Most of those who received an automated phone call telling them their polling station had been changed say they were previously contacted by the Conservative Party and indicated that they would not be supporting their local Tory candidate.

Now federal elections officials say that the fraudulent phone calls targeted older voters.

“Every single person I’ve contacted has been (born) between 1947 and 1949,” said one unidentified Elections Canada employee who was following up on the complaints Friday morning.
That's strategic targeting.
The revelation suggests that whoever was behind the fraudulent robocalls that are now the subject of a massive investigation may have been working off of a more sophisticated list of electors than the barebones voter information provided by Elections Canada.

Enright said that the list of voters that all political parties and local candidates receive during an election period contains only the names and addresses of electors. Combined, parties spend millions of dollars during a campaign to identify likely supporters as well as non-supporters and target them for donations and other forms of support.
It also suggests that the Conservatives have done some deep data-mining beyond what the they told their own ridings in their CIMS presentation. The Conservative CIMS, designed to track voters, uses the federal voters list and many other sources to create an accurate database. In the Power-Point presentation the central campaign made to riding campaigns none of the displays, offered as examples, shows any information which reveals the age or date of birth of the voter. If the CIMS training given to riding campaign workers is accurate, the riding had no access to voters' ages.

That raises three questions:
1. Where did they get the information?
2. What is actually stored on the CIMS database and has the CPoC collected information on Canadians which infringes on privacy rights?
3. Where is it stored and who had/has access? This outfit?

3 comments:

Boris said...

This is an organization which has shared veterans personal medical information with members of parliament, had its own MPs interrogate Canadians in foreign prisons, creeped facebook pages for evidence political leanings. They do not likely see a distinction between their identity as a political party and their identity and duty as part of the Government of Canada. The Party is the Government and it will be of no surprise, in fact we should probably expect it, that they used their access as government to gain information about individual Canadians that will help them win elections - and much worse when the time comes.

Beijing York said...

I worked for an RMG competitor back in the dinosaur age (early 90s before telephone marketing became the rage and direct mail was king). We did work for various charities and the LPC in fundraising.
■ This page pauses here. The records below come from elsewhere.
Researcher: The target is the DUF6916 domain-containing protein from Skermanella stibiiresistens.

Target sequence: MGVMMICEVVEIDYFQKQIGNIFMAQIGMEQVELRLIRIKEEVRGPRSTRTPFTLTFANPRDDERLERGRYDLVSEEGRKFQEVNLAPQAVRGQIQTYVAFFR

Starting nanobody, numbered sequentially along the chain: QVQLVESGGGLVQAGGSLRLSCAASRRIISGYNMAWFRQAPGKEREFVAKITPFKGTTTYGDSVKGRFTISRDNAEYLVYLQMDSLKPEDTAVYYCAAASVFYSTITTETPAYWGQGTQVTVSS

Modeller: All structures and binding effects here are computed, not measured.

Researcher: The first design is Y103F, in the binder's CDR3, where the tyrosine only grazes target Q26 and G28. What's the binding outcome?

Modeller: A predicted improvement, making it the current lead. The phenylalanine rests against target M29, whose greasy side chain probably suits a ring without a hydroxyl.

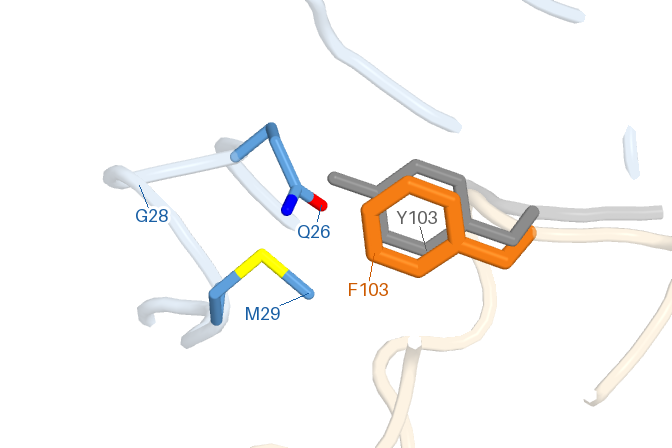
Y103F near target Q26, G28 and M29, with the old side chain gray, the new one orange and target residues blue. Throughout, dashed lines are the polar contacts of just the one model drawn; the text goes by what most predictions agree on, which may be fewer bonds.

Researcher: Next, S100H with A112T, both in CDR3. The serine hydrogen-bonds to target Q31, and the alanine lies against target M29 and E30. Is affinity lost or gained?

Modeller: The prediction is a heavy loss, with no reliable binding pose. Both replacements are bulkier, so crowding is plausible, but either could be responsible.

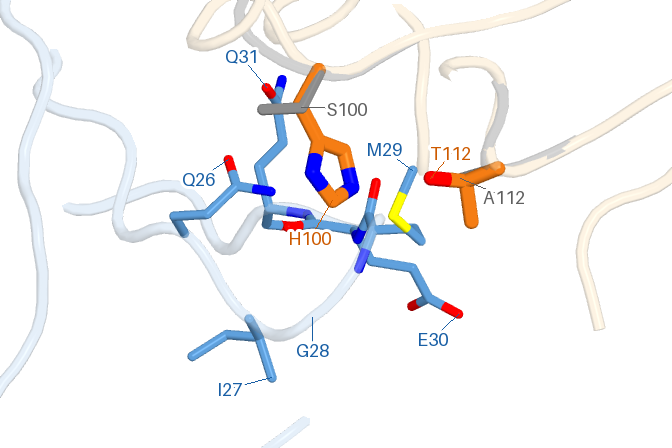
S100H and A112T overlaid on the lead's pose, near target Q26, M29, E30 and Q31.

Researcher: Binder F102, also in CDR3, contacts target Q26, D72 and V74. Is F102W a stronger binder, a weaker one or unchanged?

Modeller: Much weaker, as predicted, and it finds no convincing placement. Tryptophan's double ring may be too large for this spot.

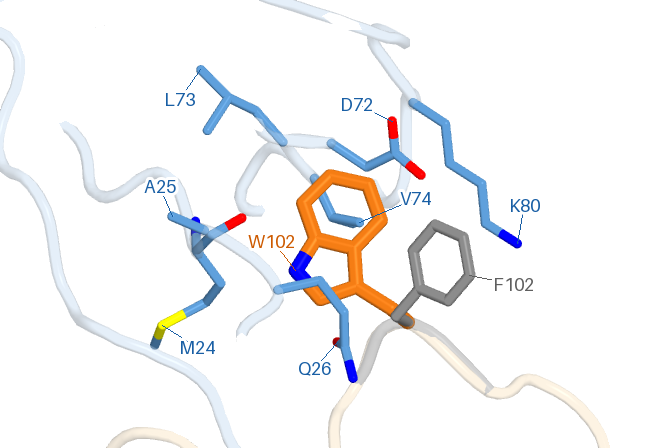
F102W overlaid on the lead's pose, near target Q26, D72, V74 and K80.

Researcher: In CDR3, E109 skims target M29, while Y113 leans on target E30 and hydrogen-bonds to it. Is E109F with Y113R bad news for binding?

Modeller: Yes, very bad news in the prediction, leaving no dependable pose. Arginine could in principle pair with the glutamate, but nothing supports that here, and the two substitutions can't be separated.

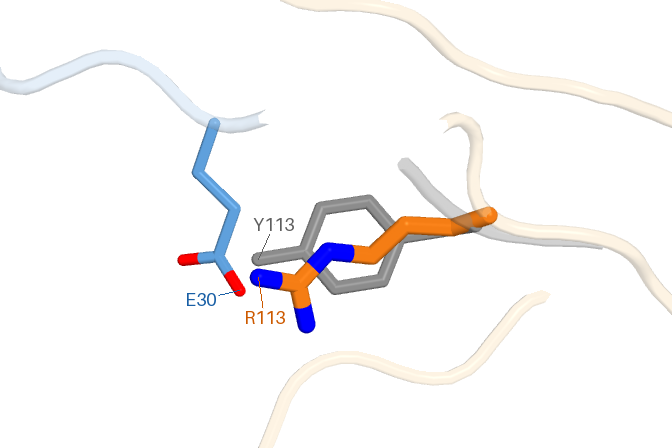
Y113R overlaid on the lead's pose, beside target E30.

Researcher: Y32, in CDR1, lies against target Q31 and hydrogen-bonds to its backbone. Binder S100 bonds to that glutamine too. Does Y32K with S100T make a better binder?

We bought the lists necessary to do the demographic research to target the elderly crowd because they were known to be more reliable and generous donors. RMG does the federal Conservative's fundraising and would definitely have figured out who are the most generous donors.

There are list brokers who sell to these firms. There are survey companies that collect the data to sell to list brokers. Every phone survey I have ever done always asks for certain demographic markers like age group and household income.

Alison said...

Elections Canada : National Register of Electors

"The National Register of Electors is a database containing the personal information of Canadians who are qualified to vote. It contains the name, address, sex and date of birth of each elector, as well as a unique identifier assigned to each elector to help track changes in his or her personal information. Elections Canada uses the information in the Register to create voters lists for electoral events, and Canadian electors may choose whether or not to have their names listed in the Register.

The National Register of Electors is used to produce the preliminary lists of electors for federal general elections, by-elections and referendums. These lists are shared with election officers for electoral purposes. They are also shared with provincial, territorial and municipal electoral agencies that have signed data-sharing agreements with Elections Canada, for uses permitted under their respective legislation. These data-sharing agreements must include conditions regarding the use and protection of personal information."